I could speak more to that tangent, but for the sake of Anne's Denver 2012 memory I will speak to her instead. Anne will be teaching mathematics, econ and a creative writing class at an international school in Bangkok. She will be travelling to some other places that are equally far away from me, like Japan and China and maybe Vietnam (are you going to Vietnam Anne?). I wish she would hire me on to document her adventures for her, but the chances are high she'd have to fire me for continuing to write about unrelated stuff like puking and sweating and boogers and zombies. So I'll respectfully decline your offer, ANNE, and protect my career prospects as a professional bull-shitter. Thanks but NO THANKS.

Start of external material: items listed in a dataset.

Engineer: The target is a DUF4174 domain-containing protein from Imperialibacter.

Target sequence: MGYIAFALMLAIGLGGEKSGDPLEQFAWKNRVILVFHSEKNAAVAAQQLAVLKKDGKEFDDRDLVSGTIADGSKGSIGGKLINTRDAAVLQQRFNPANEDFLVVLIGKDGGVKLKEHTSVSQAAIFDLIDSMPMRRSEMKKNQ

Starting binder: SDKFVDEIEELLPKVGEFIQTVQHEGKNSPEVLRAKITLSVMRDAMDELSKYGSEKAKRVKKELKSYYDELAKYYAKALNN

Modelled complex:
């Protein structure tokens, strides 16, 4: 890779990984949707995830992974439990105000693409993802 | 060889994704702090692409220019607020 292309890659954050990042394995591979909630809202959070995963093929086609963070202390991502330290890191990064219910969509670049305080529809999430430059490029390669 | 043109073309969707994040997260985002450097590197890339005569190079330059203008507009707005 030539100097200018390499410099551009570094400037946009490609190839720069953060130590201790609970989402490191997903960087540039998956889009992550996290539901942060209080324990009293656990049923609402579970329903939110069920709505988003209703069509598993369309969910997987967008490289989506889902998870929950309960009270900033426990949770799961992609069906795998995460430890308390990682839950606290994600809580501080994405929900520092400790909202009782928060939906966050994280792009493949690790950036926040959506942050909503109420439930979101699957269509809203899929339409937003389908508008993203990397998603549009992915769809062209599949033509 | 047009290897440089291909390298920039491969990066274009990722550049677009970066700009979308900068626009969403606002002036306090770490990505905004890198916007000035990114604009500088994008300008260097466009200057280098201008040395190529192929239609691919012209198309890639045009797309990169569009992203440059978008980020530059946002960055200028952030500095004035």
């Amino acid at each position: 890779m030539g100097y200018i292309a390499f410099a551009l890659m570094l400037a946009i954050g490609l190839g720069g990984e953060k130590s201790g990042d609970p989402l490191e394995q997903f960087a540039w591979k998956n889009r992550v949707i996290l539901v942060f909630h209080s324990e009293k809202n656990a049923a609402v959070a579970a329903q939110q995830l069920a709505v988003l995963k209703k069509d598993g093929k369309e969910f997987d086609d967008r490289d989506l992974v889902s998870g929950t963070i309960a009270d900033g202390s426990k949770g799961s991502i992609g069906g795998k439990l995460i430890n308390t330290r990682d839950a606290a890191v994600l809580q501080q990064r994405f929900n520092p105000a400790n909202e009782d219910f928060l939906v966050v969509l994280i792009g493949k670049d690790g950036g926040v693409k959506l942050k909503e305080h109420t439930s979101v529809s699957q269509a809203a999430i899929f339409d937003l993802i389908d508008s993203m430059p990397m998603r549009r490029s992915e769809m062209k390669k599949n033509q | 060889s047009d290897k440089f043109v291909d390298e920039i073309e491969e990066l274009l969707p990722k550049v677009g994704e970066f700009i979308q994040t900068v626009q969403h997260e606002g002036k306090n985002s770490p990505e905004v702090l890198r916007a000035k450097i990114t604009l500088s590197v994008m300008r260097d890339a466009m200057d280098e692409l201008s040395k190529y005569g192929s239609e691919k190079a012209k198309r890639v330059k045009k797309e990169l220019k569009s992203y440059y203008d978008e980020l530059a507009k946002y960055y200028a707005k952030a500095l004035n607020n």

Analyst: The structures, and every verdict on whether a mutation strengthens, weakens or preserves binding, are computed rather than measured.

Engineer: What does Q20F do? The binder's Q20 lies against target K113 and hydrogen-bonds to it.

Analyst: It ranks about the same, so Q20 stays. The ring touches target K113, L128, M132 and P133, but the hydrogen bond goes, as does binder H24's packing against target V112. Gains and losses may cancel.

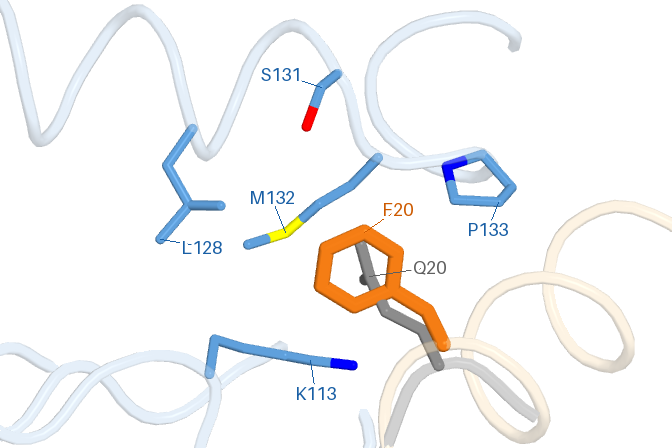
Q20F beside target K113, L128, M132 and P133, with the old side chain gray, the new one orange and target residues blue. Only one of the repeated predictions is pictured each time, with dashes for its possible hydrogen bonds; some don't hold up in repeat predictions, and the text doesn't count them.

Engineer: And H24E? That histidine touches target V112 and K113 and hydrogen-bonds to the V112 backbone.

Seriously, we'll miss the shit out of you.

3. ("Another one??") 

It is fucking hot in Denver right now. 

"Unseasonably hot" according to Denver Parks and Recreation. They're offering one dollar fare to any of the city's public swimming pools on the weekends now through August. Four dollar savings from regular pricing? YES PLEASE. They call it a goddamned BARGAIN people.

Chunks of the state's mountain forests are still burning, and I am still burning down my bedroom on a nightly basis. My sleep has been consistently restless. Anne has offered me the use of her air conditioned apartment in the down time before the lease is up, which I'm considering so I can start have conversations of substance again (not "It's hot." "Oh girl I know, it's soo hot." "Oh girl, you don't even KNOW.")

Like the other night (substance-less anecdote, here goes): I was trying to type an EMAIL. I'm going to give you the numbers and let you do the wpm calculation because I'm embarrassed. So here's me trying to maintain my leg up on people who can't do math...

two hours of typing...127 words

Got it? Are you revolted? You x out the tab yet? HAVE YOU Xed OUT THE TAAaaaaGGGHHHH---*click*

Yeah, if you were smart that's what you would have done. Granted, it WAS an important email in terms of this week of my life, but not THAT important. No parents were informed of their child's untimely death in battle or anything. Such a ballooned brain! Heat so rough on the little thang! 

Now if I wake up in the middle of the night craving a good neck thrash, well, then this will all make sense. In the meantime I'll pretend I'm still me, the world's still fairly normal, and there are still ways to evade those GLOBAL WARMING FIRE CAUSING KILLER DEMON NECK GNAWING ASSHOLES before they completely ruin everything. Like getting on down to the air conditioned apartment. And going back to sleep already.